April 14, 2007 2:00 PM by Daniel Chambers
You might have noticed this website went down for four days this week. That was because of a sudden jump in the bandwidth usage. Normally, I use around 100MB of bandwidth per month. Its not much, because this website's not that popular (yet). But, from the 5th of April, the website started eating 100MB of bandwidth per day. That meant within 5 days, I'd used 100% of my 500MB per month bandwidth quota.
Sure, I wouldn't mind at all if this website became popular and everyone started reading my blog, but unfortunately, developing 25 times more readers overnight was really too good to be true.
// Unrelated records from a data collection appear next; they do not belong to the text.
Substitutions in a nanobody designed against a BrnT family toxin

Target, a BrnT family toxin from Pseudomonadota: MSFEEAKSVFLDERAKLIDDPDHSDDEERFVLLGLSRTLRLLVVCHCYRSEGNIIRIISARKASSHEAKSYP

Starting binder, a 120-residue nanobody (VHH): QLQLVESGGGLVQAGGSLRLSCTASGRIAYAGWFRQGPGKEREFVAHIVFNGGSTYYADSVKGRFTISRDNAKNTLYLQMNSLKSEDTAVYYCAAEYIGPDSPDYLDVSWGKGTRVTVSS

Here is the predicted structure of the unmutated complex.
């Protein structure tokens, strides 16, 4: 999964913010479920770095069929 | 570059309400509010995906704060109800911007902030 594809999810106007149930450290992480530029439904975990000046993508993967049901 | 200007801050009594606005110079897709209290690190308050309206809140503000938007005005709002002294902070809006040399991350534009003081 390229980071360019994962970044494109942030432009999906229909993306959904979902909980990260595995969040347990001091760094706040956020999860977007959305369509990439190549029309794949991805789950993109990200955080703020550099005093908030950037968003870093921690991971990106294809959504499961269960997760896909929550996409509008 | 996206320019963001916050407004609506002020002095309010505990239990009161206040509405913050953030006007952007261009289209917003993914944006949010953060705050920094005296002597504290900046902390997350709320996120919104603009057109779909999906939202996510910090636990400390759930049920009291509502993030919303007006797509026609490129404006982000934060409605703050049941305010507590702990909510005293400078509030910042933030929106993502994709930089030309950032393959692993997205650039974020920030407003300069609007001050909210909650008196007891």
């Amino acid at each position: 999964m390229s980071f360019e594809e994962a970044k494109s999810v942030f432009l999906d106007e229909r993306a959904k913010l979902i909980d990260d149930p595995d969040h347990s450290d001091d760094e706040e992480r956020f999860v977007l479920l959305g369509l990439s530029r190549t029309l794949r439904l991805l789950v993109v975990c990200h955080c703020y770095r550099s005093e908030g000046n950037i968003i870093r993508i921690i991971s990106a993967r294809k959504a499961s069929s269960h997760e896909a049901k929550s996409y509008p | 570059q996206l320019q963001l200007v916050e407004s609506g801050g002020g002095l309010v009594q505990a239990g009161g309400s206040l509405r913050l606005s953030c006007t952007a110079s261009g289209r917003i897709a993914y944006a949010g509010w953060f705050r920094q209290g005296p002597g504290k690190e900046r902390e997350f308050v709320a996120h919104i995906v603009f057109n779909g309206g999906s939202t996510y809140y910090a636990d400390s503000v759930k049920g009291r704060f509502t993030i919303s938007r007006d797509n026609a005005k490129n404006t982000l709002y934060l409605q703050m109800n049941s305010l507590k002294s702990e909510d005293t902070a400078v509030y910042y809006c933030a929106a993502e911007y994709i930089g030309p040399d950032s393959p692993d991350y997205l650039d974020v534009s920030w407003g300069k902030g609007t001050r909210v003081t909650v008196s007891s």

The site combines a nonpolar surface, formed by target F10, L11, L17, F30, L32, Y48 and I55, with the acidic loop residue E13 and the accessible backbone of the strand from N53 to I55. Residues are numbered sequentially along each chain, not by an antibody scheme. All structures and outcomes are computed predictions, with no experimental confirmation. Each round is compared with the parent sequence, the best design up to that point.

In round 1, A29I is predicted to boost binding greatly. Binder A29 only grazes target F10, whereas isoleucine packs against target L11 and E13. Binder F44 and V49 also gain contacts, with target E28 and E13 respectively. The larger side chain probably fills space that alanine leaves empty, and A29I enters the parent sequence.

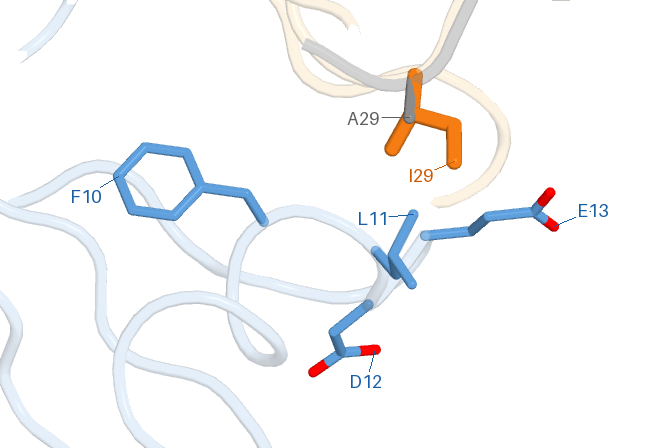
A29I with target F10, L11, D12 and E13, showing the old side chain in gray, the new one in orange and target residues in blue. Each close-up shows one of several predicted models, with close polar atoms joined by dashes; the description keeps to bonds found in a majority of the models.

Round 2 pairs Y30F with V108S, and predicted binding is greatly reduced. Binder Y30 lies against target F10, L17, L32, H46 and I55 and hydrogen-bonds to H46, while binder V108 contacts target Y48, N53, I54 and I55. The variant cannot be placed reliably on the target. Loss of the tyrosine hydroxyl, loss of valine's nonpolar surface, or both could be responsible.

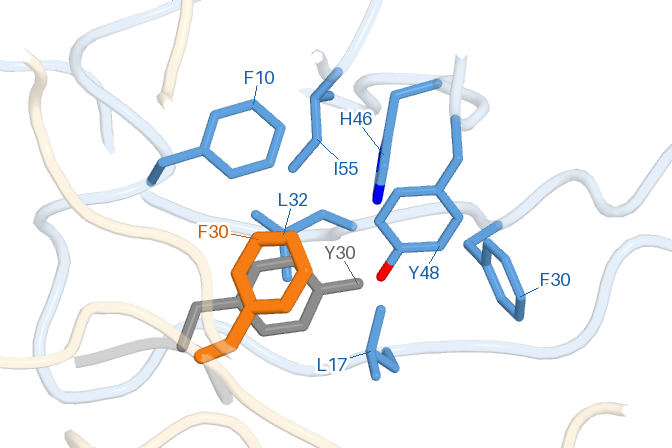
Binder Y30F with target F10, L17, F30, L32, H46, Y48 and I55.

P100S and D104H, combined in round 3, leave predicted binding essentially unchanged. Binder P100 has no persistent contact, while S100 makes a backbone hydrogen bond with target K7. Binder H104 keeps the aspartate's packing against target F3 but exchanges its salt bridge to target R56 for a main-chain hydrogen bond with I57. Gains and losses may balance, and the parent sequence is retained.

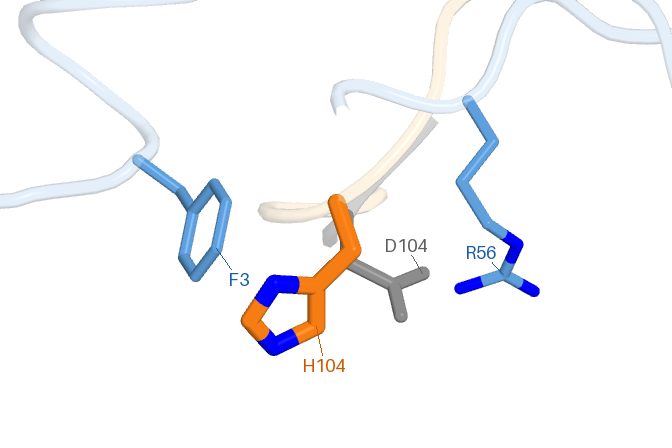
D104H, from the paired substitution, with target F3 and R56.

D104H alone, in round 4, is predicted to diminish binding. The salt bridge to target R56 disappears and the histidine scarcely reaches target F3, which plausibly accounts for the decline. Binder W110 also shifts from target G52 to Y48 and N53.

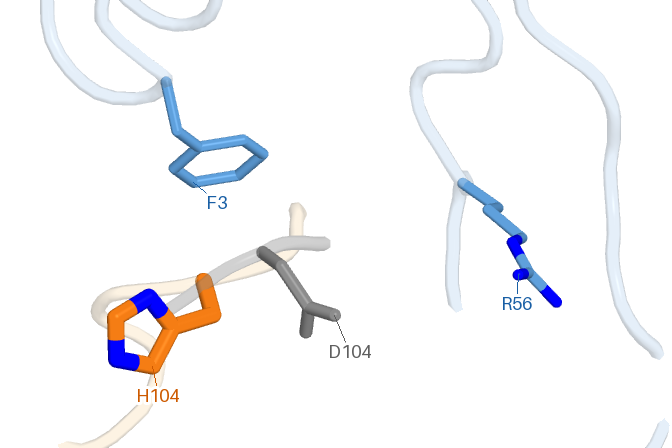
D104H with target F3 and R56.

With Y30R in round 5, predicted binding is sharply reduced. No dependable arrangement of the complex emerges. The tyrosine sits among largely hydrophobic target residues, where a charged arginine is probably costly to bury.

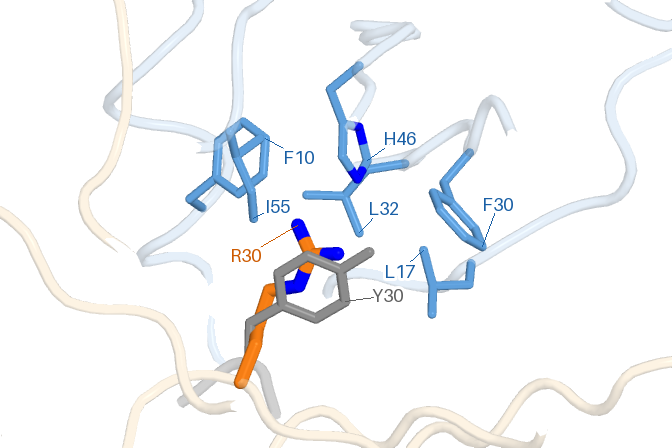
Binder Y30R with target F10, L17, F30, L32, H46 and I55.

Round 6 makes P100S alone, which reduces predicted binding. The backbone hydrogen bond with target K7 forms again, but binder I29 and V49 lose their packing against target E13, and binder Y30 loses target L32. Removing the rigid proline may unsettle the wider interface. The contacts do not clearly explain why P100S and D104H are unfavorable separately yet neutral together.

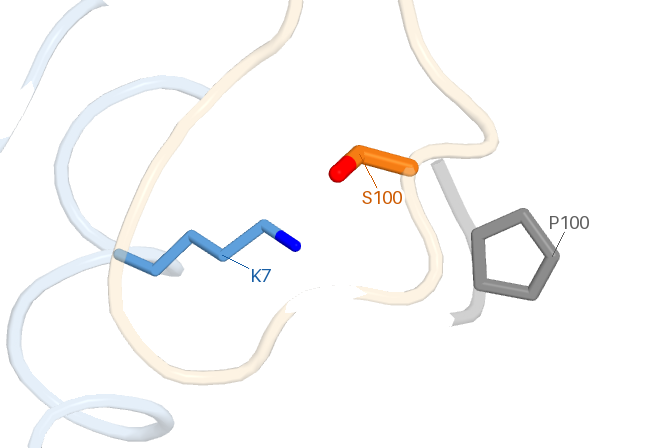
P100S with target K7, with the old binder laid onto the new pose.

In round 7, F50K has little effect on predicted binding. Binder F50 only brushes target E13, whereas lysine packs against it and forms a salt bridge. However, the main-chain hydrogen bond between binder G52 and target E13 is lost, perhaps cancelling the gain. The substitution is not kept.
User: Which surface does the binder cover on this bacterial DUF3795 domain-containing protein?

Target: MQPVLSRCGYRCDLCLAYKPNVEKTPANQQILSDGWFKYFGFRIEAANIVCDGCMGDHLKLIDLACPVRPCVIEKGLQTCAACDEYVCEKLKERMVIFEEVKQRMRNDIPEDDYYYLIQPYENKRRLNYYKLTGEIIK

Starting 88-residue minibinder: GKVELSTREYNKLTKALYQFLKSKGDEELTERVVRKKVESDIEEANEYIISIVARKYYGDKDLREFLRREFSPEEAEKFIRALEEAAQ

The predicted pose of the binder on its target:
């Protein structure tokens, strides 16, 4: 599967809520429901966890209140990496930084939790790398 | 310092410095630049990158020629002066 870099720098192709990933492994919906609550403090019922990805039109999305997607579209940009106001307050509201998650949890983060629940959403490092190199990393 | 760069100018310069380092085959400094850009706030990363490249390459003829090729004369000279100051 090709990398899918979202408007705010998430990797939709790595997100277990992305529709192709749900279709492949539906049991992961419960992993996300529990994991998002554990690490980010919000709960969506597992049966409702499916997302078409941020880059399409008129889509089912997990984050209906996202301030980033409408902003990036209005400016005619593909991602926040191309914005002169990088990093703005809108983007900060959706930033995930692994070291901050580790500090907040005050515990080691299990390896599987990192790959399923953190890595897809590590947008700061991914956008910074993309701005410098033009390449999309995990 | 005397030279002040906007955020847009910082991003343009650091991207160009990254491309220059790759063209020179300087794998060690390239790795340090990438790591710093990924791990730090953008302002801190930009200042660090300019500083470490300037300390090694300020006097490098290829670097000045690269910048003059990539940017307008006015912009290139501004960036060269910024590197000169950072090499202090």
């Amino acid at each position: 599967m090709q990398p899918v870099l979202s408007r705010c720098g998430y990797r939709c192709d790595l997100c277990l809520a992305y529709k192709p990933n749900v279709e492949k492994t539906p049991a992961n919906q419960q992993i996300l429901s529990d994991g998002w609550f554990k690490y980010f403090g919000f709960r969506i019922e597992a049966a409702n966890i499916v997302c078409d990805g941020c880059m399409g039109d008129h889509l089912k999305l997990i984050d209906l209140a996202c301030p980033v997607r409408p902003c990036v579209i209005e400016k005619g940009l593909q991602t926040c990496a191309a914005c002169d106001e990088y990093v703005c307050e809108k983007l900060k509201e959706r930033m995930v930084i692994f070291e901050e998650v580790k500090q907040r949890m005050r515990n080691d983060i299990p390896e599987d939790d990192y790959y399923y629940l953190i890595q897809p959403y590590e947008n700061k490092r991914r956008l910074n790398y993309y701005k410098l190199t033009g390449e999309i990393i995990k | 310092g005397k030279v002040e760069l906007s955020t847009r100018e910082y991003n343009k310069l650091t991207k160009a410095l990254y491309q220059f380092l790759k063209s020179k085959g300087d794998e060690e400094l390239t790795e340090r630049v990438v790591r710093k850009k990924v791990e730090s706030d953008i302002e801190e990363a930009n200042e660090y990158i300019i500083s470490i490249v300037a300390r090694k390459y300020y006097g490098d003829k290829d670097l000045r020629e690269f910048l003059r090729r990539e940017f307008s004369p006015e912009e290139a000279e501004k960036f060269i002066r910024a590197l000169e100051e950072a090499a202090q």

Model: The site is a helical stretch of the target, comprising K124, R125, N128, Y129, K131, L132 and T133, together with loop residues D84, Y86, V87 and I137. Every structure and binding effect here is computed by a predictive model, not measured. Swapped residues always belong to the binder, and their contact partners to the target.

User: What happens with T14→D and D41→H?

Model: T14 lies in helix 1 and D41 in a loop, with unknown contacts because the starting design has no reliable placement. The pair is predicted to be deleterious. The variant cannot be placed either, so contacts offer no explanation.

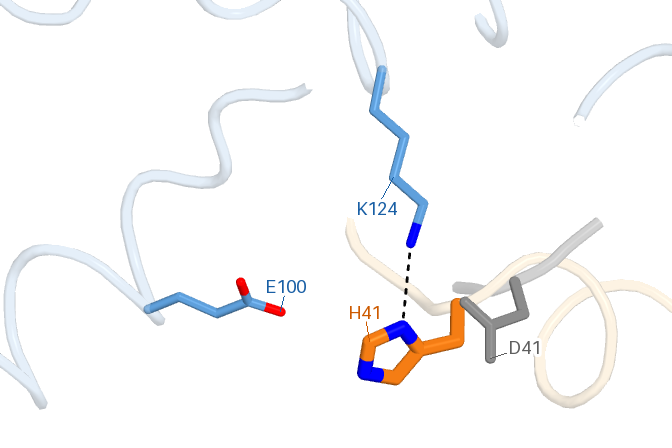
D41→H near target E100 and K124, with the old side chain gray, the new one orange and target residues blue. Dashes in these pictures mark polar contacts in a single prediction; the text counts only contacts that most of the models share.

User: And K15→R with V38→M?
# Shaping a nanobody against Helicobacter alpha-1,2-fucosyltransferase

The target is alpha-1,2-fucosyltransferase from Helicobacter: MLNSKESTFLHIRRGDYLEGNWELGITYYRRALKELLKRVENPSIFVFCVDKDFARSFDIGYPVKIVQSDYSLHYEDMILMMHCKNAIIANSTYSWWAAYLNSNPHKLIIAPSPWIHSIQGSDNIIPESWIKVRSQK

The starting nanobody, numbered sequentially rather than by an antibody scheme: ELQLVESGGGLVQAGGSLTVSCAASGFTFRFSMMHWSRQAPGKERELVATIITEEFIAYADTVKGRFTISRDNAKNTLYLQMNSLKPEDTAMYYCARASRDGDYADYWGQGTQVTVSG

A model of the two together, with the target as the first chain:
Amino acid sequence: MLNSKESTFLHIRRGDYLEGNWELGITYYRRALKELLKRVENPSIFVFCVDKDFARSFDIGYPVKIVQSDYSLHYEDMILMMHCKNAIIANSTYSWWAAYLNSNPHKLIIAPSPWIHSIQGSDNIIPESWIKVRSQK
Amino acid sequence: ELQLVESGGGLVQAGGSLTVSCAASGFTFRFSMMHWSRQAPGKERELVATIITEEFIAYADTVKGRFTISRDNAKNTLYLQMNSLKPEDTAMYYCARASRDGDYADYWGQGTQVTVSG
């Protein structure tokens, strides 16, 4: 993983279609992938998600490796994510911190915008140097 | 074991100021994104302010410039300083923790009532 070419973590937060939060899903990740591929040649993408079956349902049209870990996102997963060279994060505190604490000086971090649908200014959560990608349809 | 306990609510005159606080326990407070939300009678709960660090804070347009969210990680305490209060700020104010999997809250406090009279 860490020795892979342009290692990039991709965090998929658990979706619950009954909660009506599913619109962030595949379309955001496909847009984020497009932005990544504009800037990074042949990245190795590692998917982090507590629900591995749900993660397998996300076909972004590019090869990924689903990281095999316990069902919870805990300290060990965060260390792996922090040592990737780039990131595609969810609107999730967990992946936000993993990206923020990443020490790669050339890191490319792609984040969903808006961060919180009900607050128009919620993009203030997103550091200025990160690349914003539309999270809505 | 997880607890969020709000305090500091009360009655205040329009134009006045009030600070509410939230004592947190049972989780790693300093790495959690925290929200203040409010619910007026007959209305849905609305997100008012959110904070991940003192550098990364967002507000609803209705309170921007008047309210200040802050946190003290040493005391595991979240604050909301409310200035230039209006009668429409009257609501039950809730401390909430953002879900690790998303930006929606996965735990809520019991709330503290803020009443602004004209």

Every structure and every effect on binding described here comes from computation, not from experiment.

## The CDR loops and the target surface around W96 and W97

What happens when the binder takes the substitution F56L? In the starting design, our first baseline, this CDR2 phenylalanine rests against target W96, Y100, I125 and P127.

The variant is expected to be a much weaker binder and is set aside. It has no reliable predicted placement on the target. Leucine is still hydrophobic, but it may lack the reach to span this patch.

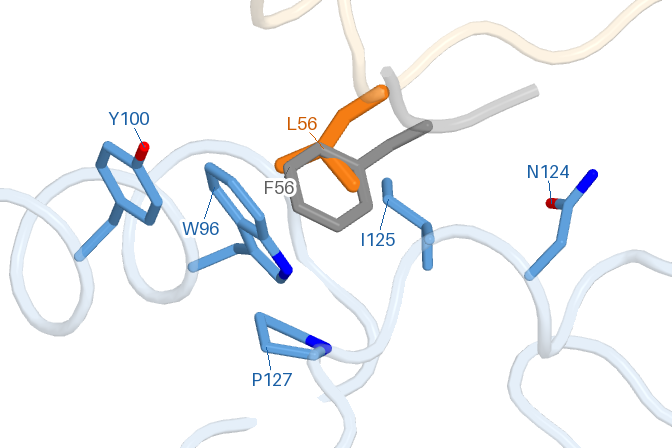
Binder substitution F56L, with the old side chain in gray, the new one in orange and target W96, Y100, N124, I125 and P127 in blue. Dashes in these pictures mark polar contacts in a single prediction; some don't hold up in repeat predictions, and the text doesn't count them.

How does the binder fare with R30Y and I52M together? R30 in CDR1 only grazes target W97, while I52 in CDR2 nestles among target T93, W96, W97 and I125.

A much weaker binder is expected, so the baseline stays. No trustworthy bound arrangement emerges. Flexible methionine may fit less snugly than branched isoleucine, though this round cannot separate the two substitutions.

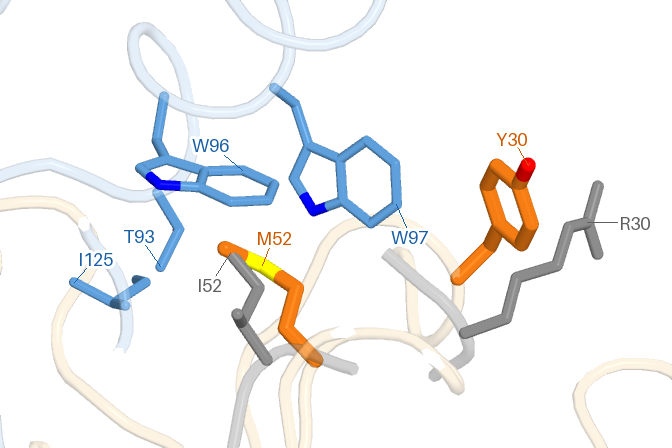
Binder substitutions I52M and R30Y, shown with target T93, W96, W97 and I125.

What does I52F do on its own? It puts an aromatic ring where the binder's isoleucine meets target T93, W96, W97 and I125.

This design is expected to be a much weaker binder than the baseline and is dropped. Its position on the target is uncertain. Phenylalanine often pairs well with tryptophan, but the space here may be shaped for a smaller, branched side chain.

I investigated, using the statistics program that comes with cPanel as part of my hosting. Apparently, a lot of people were accessing the wallpapers section. It didn't seem to be any sort of malicious activity, since no single IP was repeatedly attacking any particular file.
I didn't have much time, what with uni work, so the site lay fallow with a "Bandwidth Exceeded" error message for four days. When I got some time, I took down the wallpapers page and gave myself some more bandwidth. (I own the hosting that DC.net is on, so I can do things like that.)
I went back to the statistics the next day, to see whether my situation had improved now that the wallpapers section had been taken down. According to the stats, the Yuna wallpaper had received 214 hits hitting a 404 File Not Found error in a single day. The stats also revealed the culprit. (Note the empty space on the page where my wallpaper, hotlinked directly from my site, had lain).
I had never really understood why some websites got really pissed off when people hotlinked their images, until now. For example, there was one time I tried to post on The Forums (a private forum that my old high school friends and I use to keep in contact) a funny image. I couldn't be bothered downloading it and uploading it to a free image provider like ImageShack, so I hotlinked it directly. It looked okay in my browser because my browser had the actual image cached. But everyone else saw something... very different (the link is to the Wikipedia article, not the actual image, I'm not cruel). Naturally, my friends were... upset.
It is simply amazing the amount of bandwidth a few hundred people downloading a 1MB wallpaper can use. It really illustrates the power, and the cost, of the web. It makes me wonder how hosting sites like ImageShack can exist. Advertising must really be lucrative.
My plan of action is to set up a hotlink blocker that redirects any website that hotlinks my wallpapers to a temporary image that politely asks them to sod off. You'll see the wallpaper section come back when that happens. Don't hold your breath, though.